Fish Hook Ass'n v. Grover Bros. Partnership

417 N.W.2d 692, 1987 Minn. App. LEXIS 5148, 1988 WL 103
CourtCourt of Appeals of Minnesota
DecidedJanuary 5, 1988
DocketC9-87-1378
StatusPublished
Cited by3 cases

This text of 417 N.W.2d 692 (Fish Hook Ass'n v. Grover Bros. Partnership) is published on Counsel Stack Legal Research, covering Court of Appeals of Minnesota primary law. Counsel Stack provides free access to over 12 million legal documents including statutes, case law, regulations, and constitutions.

Bluebook
Fish Hook Ass'n v. Grover Bros. Partnership, 417 N.W.2d 692, 1987 Minn. App. LEXIS 5148, 1988 WL 103 (Mich. Ct. App. 1988).

Opinion

OPINION

RANDALL, Judge.

After a Hubbard County Board of Adjustment’s (Board) meeting on June 16, 1986, an oral authorization for a zoning variance was granted to respondent Grover Brothers (Grover) to construct a mobile home park on Fish Hook Lake. The oral authorization motion was followed by a written decision dated June 19, 1986. Following issuance of the Board’s written grant of the zoning variance and conditional use permit to respondent, a group of individual property owners on Fish Hook Lake formally organized appellant Fish Hook Association, Inc. (Fish Hook) to serve as a vehicle for challenging the variance.

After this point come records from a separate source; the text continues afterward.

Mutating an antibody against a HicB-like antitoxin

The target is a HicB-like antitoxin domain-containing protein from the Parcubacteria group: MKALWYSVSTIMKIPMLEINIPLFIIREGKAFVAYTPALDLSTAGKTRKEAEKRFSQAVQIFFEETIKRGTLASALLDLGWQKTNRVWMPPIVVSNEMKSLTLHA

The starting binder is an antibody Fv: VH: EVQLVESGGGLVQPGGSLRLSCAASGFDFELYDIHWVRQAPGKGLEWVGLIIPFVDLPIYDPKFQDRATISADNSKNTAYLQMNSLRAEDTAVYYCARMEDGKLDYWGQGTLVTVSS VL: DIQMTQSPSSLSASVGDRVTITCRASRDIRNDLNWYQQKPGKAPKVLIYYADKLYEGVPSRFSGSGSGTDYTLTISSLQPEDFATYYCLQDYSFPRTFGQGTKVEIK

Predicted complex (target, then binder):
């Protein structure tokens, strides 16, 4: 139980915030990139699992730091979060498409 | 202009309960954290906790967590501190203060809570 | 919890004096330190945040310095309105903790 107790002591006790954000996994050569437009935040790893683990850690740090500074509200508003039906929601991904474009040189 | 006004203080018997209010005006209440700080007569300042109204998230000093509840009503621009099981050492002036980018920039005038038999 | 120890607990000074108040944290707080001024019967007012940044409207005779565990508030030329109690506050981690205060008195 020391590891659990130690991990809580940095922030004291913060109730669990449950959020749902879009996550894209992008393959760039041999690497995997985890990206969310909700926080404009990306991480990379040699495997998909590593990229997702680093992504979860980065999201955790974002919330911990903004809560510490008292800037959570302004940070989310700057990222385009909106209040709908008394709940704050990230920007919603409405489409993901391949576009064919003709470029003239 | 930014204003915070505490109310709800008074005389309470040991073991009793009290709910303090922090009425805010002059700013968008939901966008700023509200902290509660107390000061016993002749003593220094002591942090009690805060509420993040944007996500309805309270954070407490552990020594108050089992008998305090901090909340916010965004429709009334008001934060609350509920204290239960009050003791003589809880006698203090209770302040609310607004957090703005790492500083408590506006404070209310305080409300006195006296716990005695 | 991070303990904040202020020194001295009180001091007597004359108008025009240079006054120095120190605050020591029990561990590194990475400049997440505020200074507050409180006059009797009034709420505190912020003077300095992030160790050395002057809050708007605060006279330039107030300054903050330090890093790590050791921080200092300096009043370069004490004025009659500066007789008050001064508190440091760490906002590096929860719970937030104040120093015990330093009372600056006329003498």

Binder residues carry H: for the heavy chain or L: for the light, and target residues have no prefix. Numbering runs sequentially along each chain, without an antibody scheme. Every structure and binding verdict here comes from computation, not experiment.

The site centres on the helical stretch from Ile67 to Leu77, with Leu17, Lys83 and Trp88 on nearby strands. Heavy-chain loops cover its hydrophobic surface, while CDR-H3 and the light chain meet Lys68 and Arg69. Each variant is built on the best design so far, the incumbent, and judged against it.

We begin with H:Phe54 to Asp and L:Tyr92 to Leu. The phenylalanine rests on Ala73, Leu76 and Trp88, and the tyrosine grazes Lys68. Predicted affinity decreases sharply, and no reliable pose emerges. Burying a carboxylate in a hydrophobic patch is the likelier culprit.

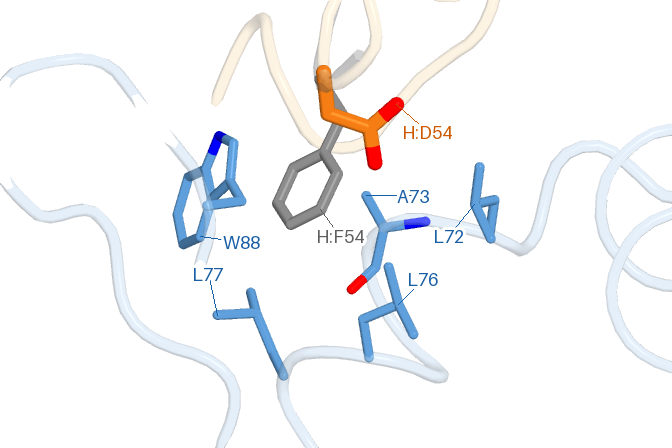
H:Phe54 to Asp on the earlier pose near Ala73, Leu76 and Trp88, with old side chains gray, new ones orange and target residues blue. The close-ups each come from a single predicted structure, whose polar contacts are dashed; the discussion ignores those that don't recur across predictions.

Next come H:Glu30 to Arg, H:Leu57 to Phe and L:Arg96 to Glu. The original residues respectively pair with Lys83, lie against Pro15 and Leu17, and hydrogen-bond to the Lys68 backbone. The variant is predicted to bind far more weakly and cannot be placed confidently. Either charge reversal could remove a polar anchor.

Appellant, through its membership, attended the next regular Board meeting July 21, 1986, and voiced objections to respondent’s plan and the grant of the conditional use permit. The Board, at that meeting, reaffirmed its June 16 and 19, 1986, decision to grant the variance.

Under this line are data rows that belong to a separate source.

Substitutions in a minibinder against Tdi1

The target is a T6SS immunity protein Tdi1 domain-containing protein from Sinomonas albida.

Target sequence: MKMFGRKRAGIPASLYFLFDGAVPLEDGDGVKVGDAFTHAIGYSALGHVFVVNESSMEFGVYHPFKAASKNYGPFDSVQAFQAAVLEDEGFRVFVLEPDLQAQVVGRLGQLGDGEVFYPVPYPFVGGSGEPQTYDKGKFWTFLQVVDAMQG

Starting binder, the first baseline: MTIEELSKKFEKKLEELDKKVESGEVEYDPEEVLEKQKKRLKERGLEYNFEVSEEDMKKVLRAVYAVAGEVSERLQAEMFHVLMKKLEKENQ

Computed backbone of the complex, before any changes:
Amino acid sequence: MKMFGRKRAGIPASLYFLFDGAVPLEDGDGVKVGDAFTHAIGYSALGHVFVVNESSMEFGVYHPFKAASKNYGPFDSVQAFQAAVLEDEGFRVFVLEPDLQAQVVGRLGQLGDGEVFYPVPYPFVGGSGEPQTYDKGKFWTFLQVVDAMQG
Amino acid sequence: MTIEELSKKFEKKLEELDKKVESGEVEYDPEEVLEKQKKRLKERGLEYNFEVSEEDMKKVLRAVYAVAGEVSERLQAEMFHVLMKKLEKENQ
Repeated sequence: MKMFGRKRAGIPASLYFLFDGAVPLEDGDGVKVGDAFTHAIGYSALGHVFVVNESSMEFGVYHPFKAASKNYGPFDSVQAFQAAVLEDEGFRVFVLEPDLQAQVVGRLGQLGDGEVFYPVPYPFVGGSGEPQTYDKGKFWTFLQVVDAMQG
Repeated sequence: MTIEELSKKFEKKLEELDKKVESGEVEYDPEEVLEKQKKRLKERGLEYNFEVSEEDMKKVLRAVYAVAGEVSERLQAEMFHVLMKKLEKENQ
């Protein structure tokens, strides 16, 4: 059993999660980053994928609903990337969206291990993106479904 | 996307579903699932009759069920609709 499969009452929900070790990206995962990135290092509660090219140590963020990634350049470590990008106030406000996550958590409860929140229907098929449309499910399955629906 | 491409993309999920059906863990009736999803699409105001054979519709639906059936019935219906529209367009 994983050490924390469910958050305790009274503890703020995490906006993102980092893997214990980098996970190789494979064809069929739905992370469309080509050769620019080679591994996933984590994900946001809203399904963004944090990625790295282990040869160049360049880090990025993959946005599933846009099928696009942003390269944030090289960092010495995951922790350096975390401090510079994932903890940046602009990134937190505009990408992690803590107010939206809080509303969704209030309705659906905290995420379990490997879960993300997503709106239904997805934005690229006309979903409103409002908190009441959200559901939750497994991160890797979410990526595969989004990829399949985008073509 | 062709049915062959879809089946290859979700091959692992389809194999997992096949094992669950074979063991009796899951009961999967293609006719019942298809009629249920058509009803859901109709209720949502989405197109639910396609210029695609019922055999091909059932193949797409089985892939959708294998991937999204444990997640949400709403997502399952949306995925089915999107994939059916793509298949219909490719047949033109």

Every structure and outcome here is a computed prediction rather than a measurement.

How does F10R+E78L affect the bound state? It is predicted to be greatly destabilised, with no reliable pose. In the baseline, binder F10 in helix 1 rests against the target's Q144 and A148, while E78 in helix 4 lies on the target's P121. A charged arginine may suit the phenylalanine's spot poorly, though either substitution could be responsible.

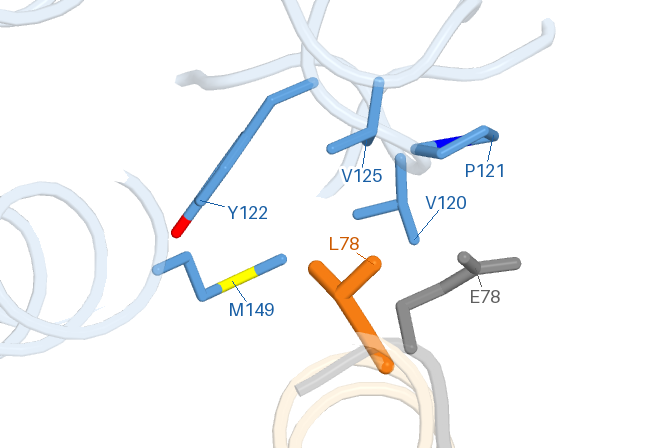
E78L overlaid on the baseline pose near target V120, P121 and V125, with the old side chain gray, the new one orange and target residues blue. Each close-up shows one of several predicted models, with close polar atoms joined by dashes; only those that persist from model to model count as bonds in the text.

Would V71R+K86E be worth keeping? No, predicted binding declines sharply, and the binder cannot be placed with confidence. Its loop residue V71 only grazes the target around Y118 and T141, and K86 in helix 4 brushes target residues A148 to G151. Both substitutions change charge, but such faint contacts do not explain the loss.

On August 19, 1986, appellant brought an action in district court to enjoin issuance of the variance and permit, and to ask for attorney fees, costs and disbursements. Following a motion of respondents, the district court dismissed the action, ruling that Fish Hook had not appealed within the 30 day appeal time imposed by Hubbard County Shoreline Management Ordinance (HCSMO) § 7.23(f), and Minn.Stat. § 394.27, subd. 9 (1984).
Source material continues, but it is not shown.